Copy only what lies from the line containing "Analyst: Every structure" through the line containing "Analyst: It underperforms" in the entries below, keeping both end lines exact and dropping every picture.

========================================================================

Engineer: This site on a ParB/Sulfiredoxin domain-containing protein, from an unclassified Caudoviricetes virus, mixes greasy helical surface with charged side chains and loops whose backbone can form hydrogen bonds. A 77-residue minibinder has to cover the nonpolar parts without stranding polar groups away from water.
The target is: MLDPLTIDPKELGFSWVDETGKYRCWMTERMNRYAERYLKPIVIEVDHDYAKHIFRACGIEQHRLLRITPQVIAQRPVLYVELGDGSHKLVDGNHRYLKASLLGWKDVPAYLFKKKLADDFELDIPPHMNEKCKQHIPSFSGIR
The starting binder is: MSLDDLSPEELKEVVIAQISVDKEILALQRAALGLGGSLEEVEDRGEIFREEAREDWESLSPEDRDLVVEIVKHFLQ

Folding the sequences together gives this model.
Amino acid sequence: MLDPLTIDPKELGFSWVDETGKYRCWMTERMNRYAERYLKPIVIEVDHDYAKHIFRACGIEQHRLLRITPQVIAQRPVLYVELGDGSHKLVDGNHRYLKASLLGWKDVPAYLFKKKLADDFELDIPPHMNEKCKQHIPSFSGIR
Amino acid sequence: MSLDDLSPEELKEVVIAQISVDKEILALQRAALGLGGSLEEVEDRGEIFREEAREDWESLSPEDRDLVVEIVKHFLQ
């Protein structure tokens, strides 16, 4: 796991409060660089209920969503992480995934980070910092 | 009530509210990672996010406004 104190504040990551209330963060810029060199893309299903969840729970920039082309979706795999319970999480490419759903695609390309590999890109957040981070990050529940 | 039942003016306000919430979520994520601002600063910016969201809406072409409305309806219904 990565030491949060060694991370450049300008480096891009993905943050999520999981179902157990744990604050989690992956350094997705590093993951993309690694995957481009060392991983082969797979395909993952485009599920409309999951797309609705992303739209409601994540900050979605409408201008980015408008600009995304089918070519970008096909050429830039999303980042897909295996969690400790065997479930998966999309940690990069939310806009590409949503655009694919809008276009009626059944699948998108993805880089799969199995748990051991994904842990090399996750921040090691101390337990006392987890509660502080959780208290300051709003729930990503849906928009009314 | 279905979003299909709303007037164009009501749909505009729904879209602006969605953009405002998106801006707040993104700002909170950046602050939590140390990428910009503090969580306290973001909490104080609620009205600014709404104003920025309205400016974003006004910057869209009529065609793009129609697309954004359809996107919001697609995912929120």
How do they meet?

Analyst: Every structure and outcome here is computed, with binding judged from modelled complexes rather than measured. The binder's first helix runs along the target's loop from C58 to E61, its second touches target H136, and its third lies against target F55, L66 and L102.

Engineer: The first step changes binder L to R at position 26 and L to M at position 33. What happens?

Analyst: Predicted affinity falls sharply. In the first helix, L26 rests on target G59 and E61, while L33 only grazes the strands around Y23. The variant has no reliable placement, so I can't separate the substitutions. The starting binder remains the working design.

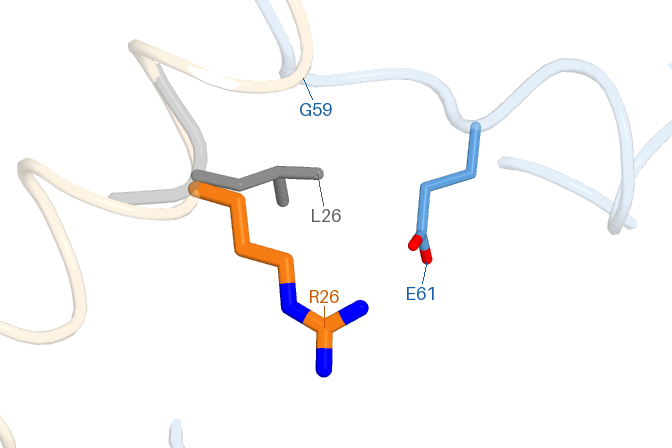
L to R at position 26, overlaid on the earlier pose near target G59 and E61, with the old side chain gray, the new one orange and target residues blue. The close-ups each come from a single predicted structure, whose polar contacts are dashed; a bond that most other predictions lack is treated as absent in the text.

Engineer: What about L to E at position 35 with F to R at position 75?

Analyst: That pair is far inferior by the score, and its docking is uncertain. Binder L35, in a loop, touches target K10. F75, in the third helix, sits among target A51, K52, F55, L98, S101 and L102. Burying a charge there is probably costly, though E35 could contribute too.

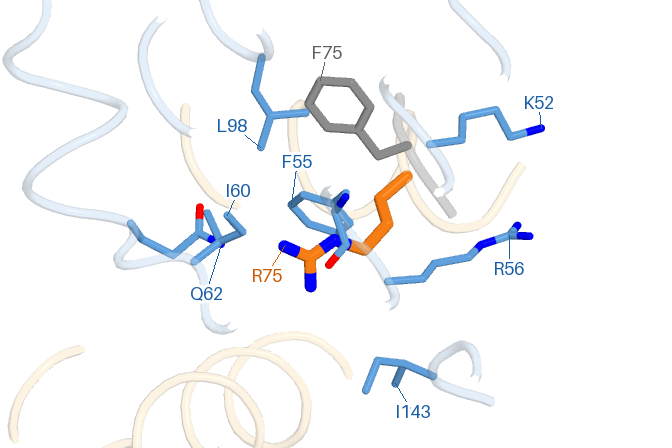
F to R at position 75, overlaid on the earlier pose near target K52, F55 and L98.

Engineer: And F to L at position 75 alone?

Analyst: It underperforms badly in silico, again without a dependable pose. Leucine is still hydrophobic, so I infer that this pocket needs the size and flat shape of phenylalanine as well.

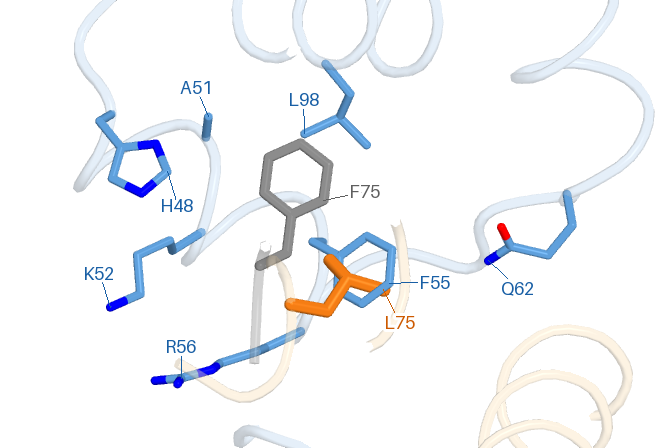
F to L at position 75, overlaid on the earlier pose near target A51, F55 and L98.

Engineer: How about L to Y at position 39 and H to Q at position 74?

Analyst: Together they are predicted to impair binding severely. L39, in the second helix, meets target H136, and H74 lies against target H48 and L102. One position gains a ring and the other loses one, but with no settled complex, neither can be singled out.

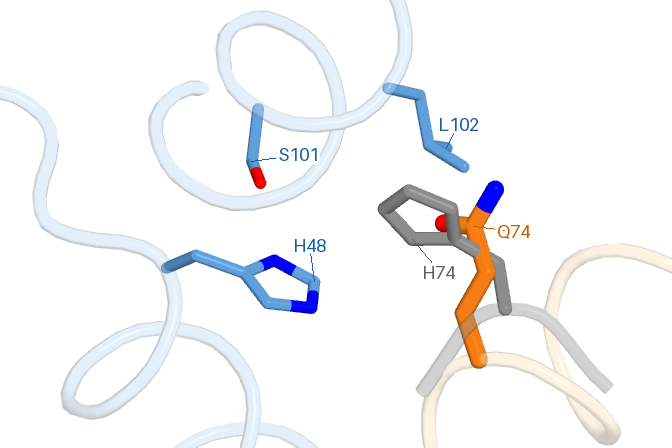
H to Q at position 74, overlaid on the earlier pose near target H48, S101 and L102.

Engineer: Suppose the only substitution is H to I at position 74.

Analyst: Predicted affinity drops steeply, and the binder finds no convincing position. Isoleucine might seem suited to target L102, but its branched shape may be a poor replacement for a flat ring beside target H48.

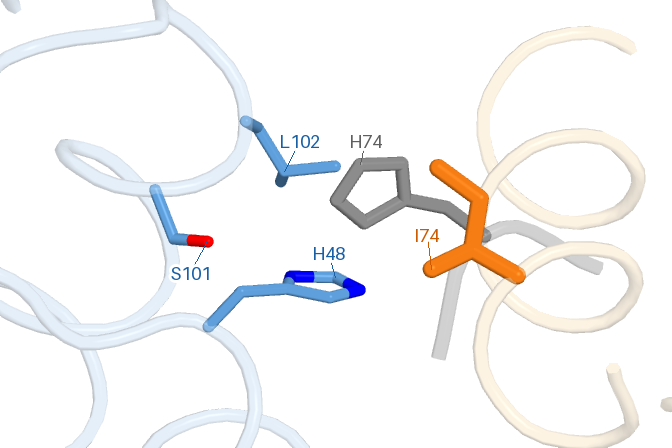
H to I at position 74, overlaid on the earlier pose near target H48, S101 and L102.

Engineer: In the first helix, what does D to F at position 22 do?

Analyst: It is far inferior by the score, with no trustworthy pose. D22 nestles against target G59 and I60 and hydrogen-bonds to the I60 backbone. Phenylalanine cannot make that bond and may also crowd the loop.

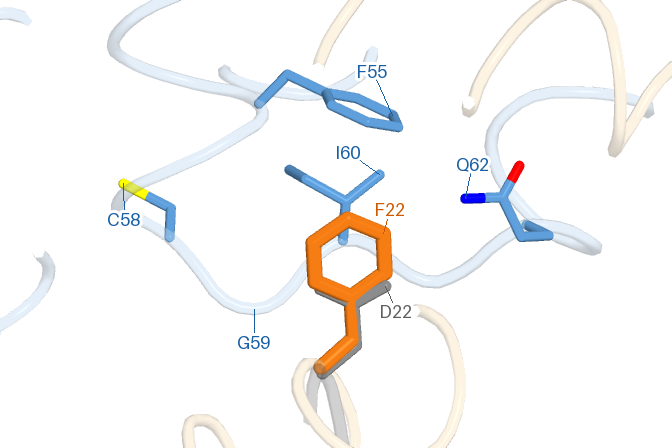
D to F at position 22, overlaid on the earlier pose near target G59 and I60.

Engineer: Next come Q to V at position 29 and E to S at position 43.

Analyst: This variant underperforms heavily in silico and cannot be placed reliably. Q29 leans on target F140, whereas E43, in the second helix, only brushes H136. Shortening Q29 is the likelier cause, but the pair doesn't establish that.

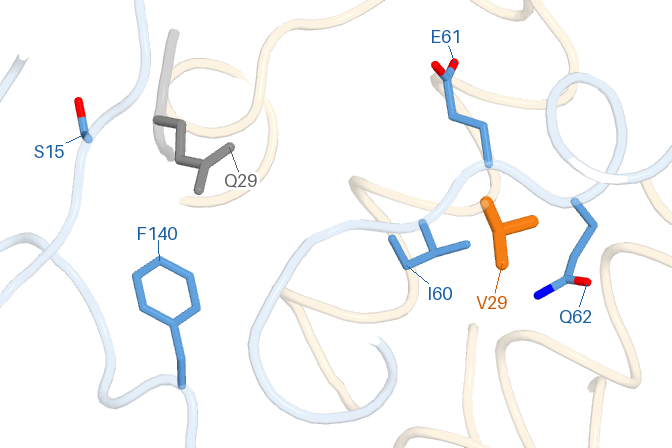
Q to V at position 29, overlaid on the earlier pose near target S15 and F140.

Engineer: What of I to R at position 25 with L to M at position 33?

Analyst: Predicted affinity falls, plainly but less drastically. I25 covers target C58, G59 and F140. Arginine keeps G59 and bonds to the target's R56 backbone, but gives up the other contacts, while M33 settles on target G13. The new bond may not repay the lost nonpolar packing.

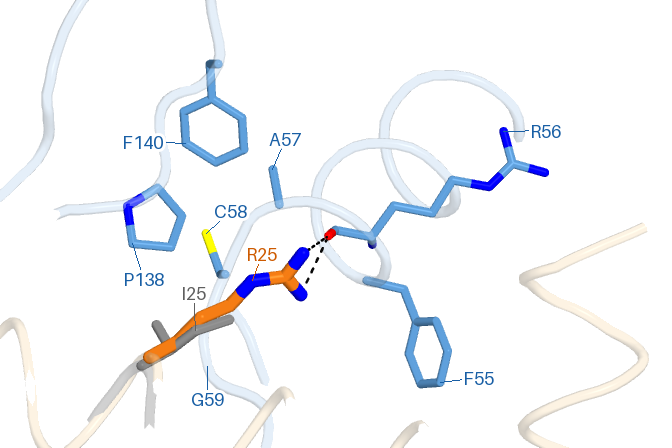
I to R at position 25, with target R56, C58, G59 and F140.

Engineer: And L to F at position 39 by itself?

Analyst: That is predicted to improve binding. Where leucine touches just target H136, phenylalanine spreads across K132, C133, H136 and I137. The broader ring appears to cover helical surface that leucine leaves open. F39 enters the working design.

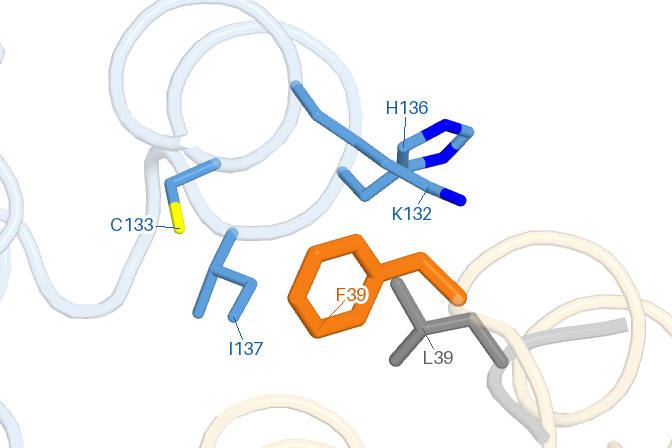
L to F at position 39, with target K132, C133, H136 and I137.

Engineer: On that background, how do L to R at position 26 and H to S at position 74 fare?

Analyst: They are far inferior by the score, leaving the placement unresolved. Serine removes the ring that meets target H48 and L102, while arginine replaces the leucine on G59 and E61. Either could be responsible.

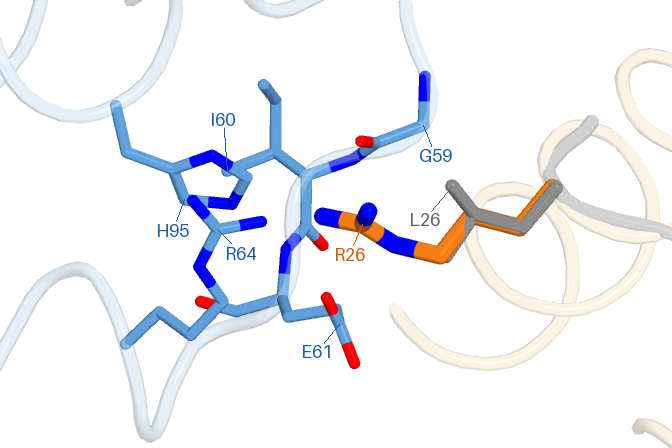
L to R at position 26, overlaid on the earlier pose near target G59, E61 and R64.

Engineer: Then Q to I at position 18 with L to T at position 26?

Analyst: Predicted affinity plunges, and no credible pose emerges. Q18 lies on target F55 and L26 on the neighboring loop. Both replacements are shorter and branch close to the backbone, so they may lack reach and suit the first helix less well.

========================================================================

- **RESPONSE AREA**
Analyst: Every structure and outcome here is computed, with binding judged from modelled complexes rather than measured. The binder's first helix runs along the target's loop from C58 to E61, its second touches target H136, and its third lies against target F55, L66 and L102.

Engineer: The first step changes binder L to R at position 26 and L to M at position 33. What happens?

Analyst: Predicted affinity falls sharply. In the first helix, L26 rests on target G59 and E61, while L33 only grazes the strands around Y23. The variant has no reliable placement, so I can't separate the substitutions. The starting binder remains the working design.

L to R at position 26, overlaid on the earlier pose near target G59 and E61, with the old side chain gray, the new one orange and target residues blue. The close-ups each come from a single predicted structure, whose polar contacts are dashed; a bond that most other predictions lack is treated as absent in the text.

Engineer: What about L to E at position 35 with F to R at position 75?

Analyst: That pair is far inferior by the score, and its docking is uncertain. Binder L35, in a loop, touches target K10. F75, in the third helix, sits among target A51, K52, F55, L98, S101 and L102. Burying a charge there is probably costly, though E35 could contribute too.

F to R at position 75, overlaid on the earlier pose near target K52, F55 and L98.

Engineer: And F to L at position 75 alone?

Analyst: It underperforms badly in silico, again without a dependable pose. Leucine is still hydrophobic, so I infer that this pocket needs the size and flat shape of phenylalanine as well.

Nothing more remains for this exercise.